为了在恐怖袭击后有效组织卫生服务,深入了解幸存者对卫生服务的利用情况至关重要。2011年挪威于特岛大规模枪击事件后,启动了一项积极的外展计划,以防止出现未得到满足的帮助需求。所有幸存者在最初五个月内都接受了卫生服务,但仍有一小部分重要人群未得到积极随访。本研究评估了袭击发生5至15个月后幸存者中卫生服务利用的患病率以及与心理健康服务利用相关的因素。
该研究包括袭击发生后4至5个月(T1)和14至15个月(T2)使用标准化问卷进行访谈的数据。490名幸存者中有281名(57.3%)在T2时回答了关于卫生服务利用的问题,并被纳入本研究。使用Pearson卡方检验(分类变量)和独立t检验(连续变量)对心理健康服务的使用者和非使用者进行比较。进行多变量逻辑回归分析,以检验T2时心理健康服务利用与早期(模型1)和同期(模型2)创伤后应激反应、精神痛苦和躯体症状之间的关系。两个模型均针对年龄、性别和灾难前心理健康服务的利用情况进行了调整。
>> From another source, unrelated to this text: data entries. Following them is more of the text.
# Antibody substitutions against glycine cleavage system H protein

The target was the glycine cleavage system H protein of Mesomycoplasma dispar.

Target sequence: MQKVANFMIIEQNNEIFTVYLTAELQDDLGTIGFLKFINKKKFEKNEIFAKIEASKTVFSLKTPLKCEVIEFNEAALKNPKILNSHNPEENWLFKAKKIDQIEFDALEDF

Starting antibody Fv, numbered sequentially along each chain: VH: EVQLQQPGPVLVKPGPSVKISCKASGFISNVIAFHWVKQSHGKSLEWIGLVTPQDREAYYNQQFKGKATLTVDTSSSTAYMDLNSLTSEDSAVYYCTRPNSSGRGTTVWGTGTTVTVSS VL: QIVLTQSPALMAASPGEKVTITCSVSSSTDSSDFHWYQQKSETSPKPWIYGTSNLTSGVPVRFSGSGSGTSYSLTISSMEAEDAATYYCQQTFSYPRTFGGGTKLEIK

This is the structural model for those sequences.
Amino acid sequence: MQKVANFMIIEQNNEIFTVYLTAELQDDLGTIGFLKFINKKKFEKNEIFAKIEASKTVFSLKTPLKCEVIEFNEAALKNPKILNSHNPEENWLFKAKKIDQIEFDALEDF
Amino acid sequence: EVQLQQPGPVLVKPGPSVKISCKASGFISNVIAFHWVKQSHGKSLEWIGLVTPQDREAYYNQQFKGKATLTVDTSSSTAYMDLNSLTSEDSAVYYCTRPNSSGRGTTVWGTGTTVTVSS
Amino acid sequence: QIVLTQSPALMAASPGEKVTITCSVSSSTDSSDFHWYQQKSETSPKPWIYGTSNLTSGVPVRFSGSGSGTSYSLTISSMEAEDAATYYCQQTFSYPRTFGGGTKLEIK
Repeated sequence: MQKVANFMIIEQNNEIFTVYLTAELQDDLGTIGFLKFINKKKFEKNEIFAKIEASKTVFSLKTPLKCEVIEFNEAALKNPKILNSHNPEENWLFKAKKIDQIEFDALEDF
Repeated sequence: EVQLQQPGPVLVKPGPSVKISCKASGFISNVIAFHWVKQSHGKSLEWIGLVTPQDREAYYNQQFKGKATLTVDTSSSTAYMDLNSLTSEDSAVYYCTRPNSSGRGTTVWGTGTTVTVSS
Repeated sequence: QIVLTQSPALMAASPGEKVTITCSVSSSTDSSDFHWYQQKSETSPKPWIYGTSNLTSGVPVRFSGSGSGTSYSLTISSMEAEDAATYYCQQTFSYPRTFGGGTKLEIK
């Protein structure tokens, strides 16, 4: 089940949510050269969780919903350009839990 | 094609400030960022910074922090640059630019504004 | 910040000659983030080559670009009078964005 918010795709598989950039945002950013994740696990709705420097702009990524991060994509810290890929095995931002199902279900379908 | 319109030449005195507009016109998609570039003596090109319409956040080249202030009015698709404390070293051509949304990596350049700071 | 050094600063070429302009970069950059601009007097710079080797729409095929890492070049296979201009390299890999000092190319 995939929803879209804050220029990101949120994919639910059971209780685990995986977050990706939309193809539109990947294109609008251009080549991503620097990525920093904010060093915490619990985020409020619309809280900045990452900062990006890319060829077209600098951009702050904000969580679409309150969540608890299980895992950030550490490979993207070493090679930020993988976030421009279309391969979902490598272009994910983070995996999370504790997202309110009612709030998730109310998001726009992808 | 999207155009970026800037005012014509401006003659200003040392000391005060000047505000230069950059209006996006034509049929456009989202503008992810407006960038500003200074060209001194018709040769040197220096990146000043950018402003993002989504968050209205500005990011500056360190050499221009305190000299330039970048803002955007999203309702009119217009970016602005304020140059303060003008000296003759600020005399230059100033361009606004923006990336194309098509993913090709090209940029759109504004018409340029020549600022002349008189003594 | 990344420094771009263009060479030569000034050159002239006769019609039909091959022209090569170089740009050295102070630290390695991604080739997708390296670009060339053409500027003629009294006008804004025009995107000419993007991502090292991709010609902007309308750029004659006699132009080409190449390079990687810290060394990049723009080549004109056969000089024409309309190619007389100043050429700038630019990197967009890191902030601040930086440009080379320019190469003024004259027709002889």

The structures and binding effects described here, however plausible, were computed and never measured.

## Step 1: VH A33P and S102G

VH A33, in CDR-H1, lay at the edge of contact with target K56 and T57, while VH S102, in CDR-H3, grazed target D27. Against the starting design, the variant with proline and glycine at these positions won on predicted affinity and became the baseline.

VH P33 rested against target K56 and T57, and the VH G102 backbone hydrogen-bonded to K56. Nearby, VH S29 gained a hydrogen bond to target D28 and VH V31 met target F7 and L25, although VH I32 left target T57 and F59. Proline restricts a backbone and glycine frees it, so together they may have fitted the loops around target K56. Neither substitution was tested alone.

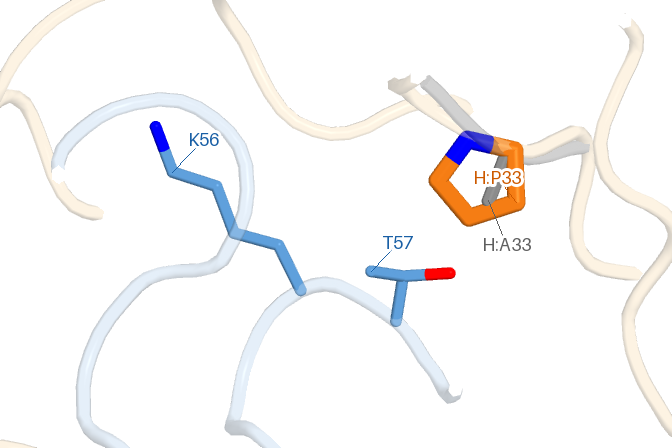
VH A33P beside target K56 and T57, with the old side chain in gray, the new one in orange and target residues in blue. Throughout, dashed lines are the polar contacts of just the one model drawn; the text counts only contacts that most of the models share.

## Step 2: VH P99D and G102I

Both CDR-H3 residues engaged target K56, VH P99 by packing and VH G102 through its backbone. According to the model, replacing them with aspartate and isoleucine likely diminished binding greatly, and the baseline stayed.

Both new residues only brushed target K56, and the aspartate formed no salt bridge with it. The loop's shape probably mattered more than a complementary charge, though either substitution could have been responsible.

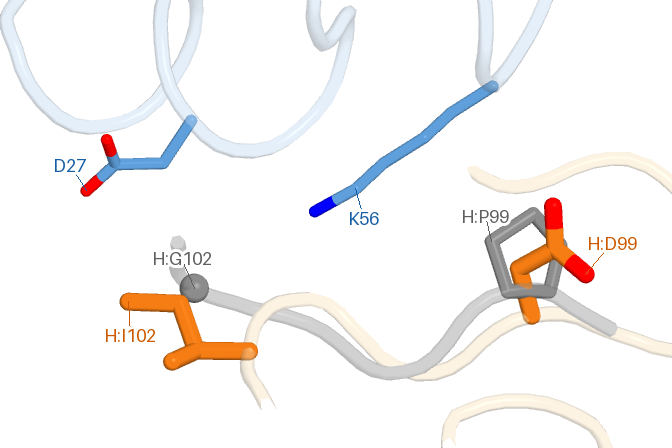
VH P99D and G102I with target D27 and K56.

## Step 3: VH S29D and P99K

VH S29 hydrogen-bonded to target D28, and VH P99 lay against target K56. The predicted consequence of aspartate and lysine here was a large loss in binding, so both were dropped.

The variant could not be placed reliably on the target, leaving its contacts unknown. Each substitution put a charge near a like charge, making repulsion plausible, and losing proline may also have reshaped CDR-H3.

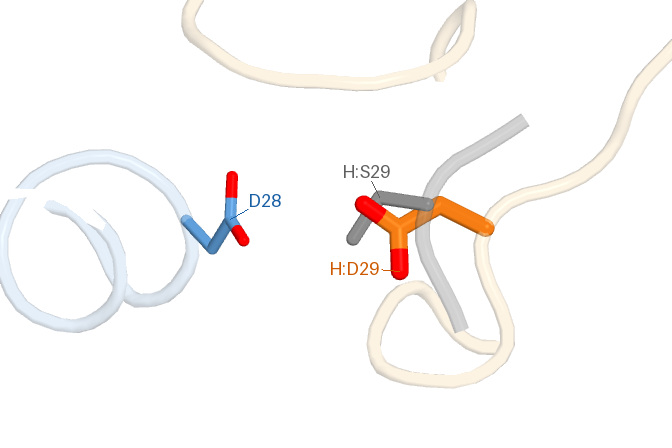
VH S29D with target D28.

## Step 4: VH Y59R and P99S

281名幸存者中有267名(95.0%)报告在T2时与卫生服务有接触,其中254名(90.4%)使用了≥1种初级保健服务;192名(68.3%)使用了心理健康服务。在双变量分析中,心理健康服务利用与女性性别、受伤、创伤后应激障碍、精神痛苦、躯体症状和睡眠问题有关。在对早期症状水平进行多变量调整后(模型1),只有精神痛苦仍与T2时的心理健康服务利用显著相关(比值比2.8,95%置信区间1.2 - 6.8)。在对同期症状水平进行调整的分析中(模型2),只有躯体症状与心理健康服务利用有关(比值比4.4,95%置信区间1.8 - 10.8)。
袭击发生5至15个月后,年轻幸存者对初级和二级卫生服务的高利用率凸显了在较长时期内分配资源以满足服务需求增加的重要性。结果进一步强调了在接受心理健康服务的灾难幸存者中解决躯体症状的必要性。